THE SIMPLE GOSPEL

The record of the three years of Jesus' public ministry, as it is given in the four Gospels, is full of the accounts of his healing of the sick, and we get a glimpse of the real magnitude of his labors through John, who closes his account with the statement that if all the things which Jesus did should be written, "even the world itself could not contain the books." And yet, brief as the printed record is, so many are the instances chronicled where the Master in his loving compassion "healed them all," besides the multitude of specific cases, that the account as a whole must compel the attention of every thoughtful Christian to this characteristic phase of the Messiah's ministry.
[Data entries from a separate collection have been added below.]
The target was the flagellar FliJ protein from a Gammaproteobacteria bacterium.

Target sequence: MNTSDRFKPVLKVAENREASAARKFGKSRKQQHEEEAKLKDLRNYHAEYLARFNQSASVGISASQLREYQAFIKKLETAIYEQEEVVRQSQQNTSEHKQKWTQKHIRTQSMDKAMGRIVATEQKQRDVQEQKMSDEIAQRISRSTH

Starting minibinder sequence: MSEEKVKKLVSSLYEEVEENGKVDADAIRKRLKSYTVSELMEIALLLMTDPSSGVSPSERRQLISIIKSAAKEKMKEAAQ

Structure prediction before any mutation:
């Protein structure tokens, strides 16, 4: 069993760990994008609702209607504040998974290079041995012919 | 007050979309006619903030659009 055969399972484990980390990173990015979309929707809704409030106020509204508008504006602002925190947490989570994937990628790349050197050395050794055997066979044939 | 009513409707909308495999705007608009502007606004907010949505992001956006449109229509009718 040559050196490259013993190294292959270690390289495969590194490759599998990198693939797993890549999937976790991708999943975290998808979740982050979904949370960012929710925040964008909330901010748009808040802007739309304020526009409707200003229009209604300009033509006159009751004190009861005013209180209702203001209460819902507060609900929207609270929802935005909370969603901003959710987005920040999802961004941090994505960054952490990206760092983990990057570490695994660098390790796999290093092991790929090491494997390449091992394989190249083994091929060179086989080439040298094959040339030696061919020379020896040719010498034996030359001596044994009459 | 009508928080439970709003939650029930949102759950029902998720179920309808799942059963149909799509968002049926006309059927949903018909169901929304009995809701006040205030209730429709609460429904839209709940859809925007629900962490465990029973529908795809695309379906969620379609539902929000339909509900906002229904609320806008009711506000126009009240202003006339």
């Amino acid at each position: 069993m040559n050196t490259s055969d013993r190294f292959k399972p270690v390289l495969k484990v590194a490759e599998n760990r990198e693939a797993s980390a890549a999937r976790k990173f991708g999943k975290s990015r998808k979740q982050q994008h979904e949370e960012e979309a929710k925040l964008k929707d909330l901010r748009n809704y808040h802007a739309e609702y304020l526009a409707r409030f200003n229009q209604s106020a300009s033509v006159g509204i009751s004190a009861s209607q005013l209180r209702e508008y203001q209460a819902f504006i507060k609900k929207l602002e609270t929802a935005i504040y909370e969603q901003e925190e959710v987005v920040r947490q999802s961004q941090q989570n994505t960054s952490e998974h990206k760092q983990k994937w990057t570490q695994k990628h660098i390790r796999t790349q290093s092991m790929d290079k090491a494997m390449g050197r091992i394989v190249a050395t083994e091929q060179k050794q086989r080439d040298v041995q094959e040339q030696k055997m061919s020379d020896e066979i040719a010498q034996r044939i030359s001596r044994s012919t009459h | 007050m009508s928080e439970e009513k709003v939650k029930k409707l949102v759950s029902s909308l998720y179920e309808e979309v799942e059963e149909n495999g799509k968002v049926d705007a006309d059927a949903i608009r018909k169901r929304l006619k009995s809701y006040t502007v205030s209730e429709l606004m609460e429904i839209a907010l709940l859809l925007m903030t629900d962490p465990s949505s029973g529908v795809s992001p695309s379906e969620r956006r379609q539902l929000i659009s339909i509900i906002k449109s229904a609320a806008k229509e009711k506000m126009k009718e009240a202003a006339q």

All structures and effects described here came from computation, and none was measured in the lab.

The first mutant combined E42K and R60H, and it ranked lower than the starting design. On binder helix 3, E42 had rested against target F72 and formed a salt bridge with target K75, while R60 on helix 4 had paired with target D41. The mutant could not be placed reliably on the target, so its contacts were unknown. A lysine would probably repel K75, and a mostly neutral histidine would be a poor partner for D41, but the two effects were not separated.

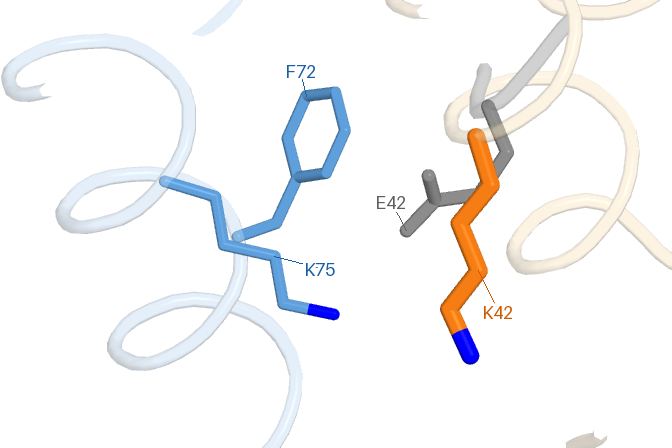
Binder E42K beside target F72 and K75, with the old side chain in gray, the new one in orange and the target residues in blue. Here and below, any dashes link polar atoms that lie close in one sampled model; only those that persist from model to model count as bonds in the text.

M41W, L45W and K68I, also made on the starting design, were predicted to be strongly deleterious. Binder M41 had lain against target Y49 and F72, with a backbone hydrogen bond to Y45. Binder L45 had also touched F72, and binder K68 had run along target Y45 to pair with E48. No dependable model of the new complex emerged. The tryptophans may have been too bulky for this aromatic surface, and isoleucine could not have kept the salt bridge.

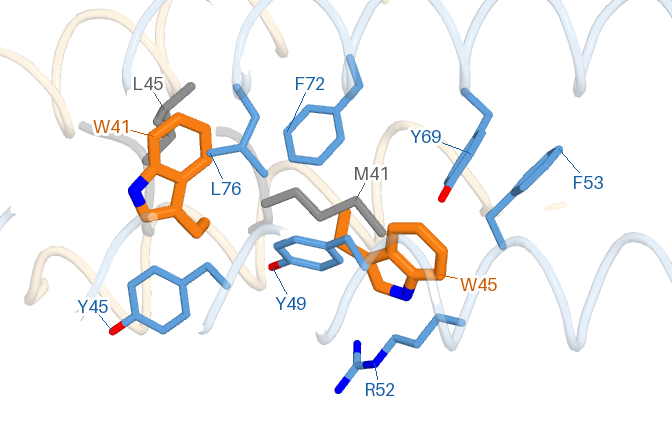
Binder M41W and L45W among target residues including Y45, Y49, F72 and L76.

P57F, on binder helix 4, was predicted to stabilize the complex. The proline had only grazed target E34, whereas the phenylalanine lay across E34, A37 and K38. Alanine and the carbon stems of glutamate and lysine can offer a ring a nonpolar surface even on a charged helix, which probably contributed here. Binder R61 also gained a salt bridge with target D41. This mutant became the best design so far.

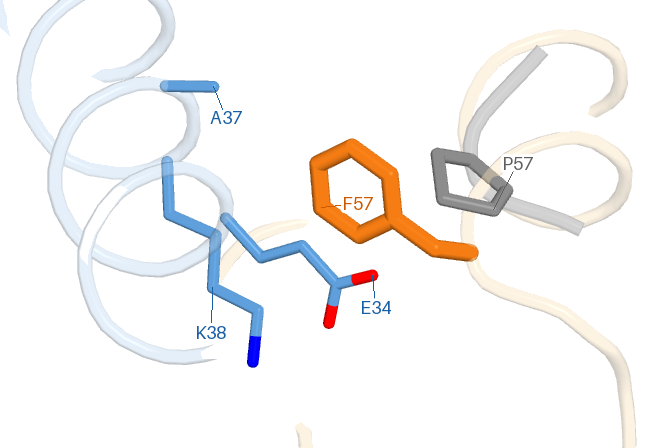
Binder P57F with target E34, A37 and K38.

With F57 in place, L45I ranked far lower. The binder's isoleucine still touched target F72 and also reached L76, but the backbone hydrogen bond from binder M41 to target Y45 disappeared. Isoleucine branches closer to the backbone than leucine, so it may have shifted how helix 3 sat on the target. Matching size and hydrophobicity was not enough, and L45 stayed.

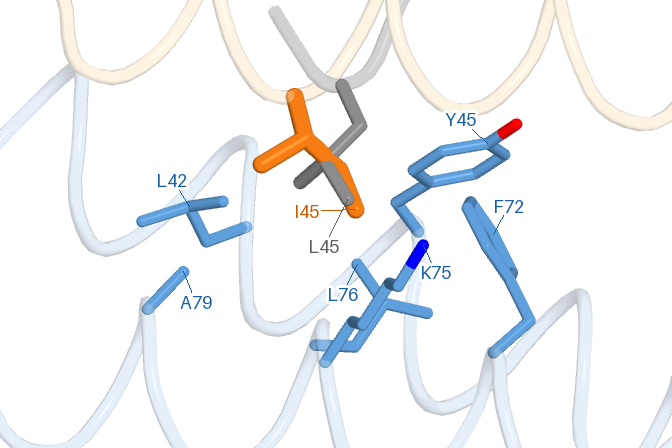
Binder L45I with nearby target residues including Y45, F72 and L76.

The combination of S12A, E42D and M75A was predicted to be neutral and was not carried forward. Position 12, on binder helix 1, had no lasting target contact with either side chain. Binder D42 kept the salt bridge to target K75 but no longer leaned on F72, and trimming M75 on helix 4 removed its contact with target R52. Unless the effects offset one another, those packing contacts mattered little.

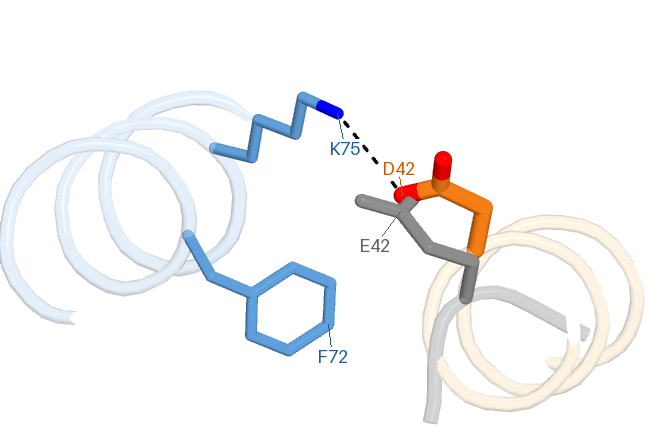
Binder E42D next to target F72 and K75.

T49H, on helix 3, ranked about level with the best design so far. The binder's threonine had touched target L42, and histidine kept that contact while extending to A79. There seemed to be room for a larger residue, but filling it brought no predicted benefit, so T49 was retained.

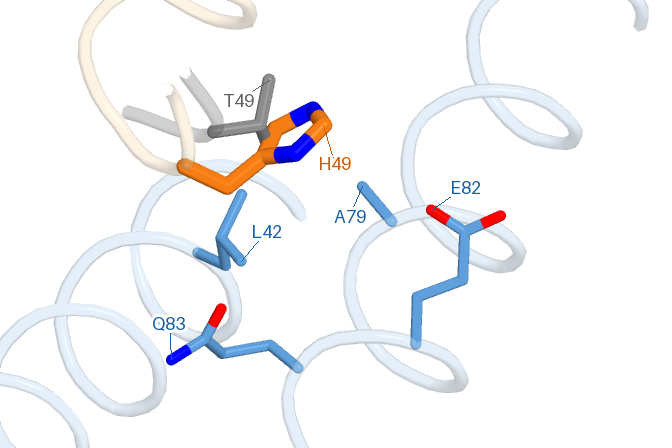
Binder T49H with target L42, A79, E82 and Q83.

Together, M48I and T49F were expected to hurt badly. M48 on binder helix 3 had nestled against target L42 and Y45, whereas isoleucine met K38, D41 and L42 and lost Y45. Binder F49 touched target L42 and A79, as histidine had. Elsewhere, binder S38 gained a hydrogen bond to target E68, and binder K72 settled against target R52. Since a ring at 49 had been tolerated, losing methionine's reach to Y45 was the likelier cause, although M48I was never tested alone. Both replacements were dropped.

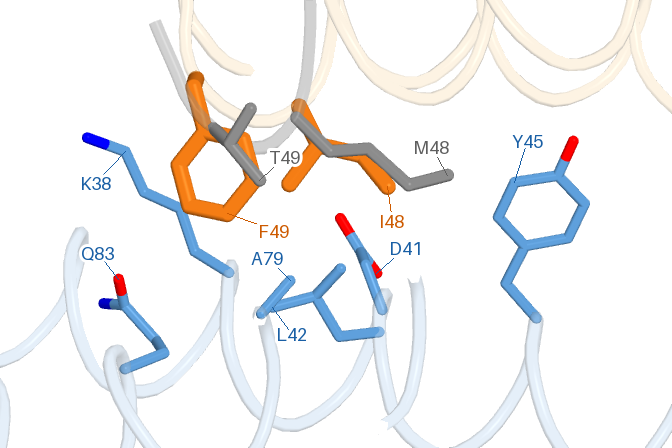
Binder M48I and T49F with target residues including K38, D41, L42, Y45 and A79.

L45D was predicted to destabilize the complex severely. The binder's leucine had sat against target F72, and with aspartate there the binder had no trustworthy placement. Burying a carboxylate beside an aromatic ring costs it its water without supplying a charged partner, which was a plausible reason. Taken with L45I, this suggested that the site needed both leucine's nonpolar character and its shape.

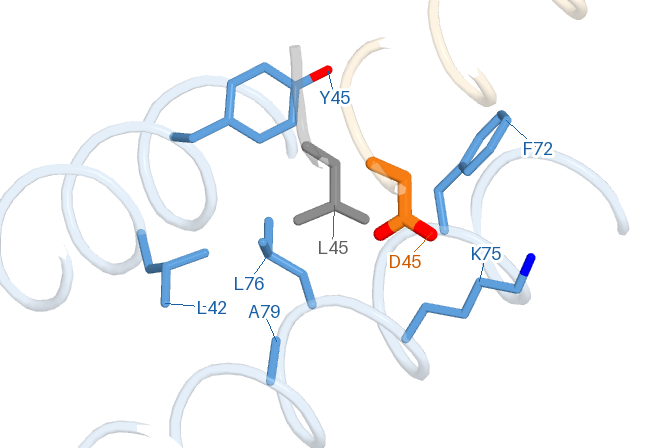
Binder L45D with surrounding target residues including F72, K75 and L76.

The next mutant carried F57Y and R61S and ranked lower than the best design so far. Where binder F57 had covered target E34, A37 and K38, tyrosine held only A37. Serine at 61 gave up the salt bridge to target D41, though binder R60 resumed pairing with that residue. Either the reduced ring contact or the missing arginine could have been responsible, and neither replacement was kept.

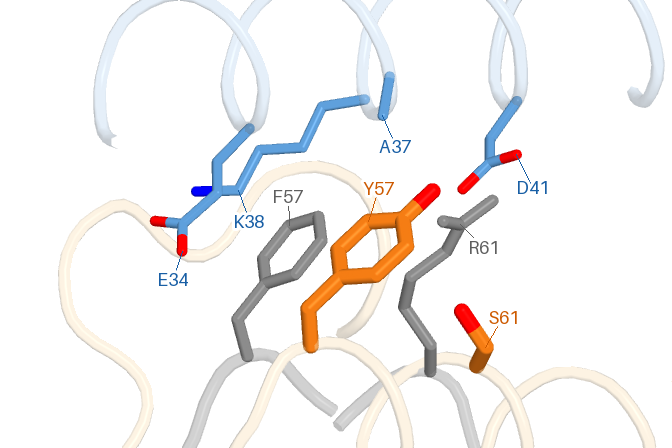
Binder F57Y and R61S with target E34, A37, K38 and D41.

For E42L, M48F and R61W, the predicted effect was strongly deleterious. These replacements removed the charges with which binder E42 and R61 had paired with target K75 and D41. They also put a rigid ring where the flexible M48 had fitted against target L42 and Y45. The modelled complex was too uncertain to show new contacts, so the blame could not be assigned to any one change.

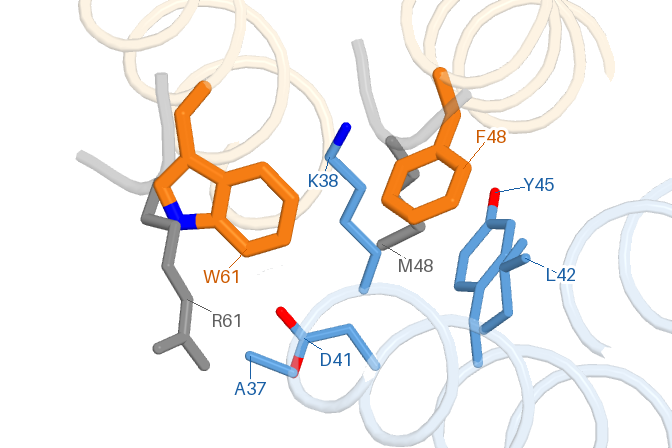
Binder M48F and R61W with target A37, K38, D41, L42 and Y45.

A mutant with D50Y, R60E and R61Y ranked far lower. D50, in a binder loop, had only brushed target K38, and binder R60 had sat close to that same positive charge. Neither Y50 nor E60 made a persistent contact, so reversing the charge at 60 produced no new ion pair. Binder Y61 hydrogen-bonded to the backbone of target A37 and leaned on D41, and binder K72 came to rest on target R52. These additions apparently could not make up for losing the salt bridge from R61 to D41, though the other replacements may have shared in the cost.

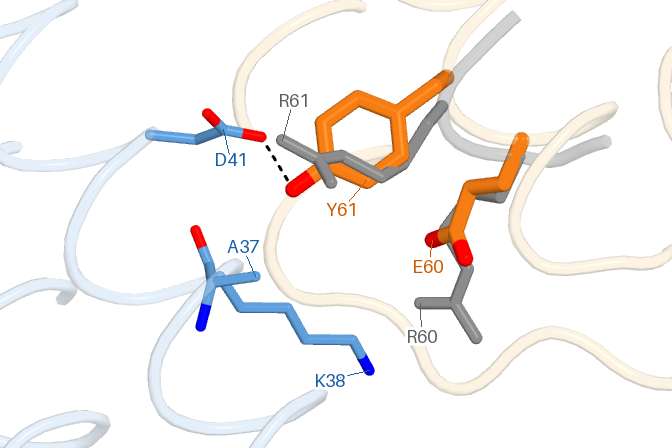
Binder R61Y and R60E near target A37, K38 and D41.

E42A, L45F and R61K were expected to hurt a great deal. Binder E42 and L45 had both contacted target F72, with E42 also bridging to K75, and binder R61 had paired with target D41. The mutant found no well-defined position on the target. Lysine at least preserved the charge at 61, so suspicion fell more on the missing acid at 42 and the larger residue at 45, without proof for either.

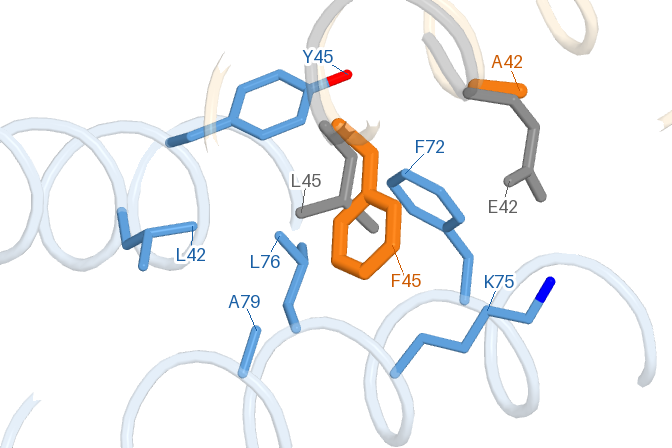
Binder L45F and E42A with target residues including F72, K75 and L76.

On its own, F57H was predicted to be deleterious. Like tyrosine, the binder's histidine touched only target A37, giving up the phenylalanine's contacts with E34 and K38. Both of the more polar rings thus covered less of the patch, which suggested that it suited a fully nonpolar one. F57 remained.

It would seem, however, that the impression which these accounts of healing make upon the reader is largely determined by the previous training of the individual. To those whose concept of Christianity has been molded in the theological beliefs of what might be called the "old school," these wonderful manifestations of the power of God are regarded as miraculous occurrences, entirely outside of law and order, and possible only through some special grant to the individuals who lived in the time of the great Master. To a certain other class, who pride themselves upon their intellectual endowment and "hard-headed common sense," these marvelous works are no more than coincidental occurrences which were distorted by human credulity into so-called miracles, and possess no spiritual significance. To still another class, they present evidence of the very presence and power of God, a divine dispensation which they hope will be manifested again on earth in connection with the reappearing of Jesus in the flesh, but not possible except under such circumstances.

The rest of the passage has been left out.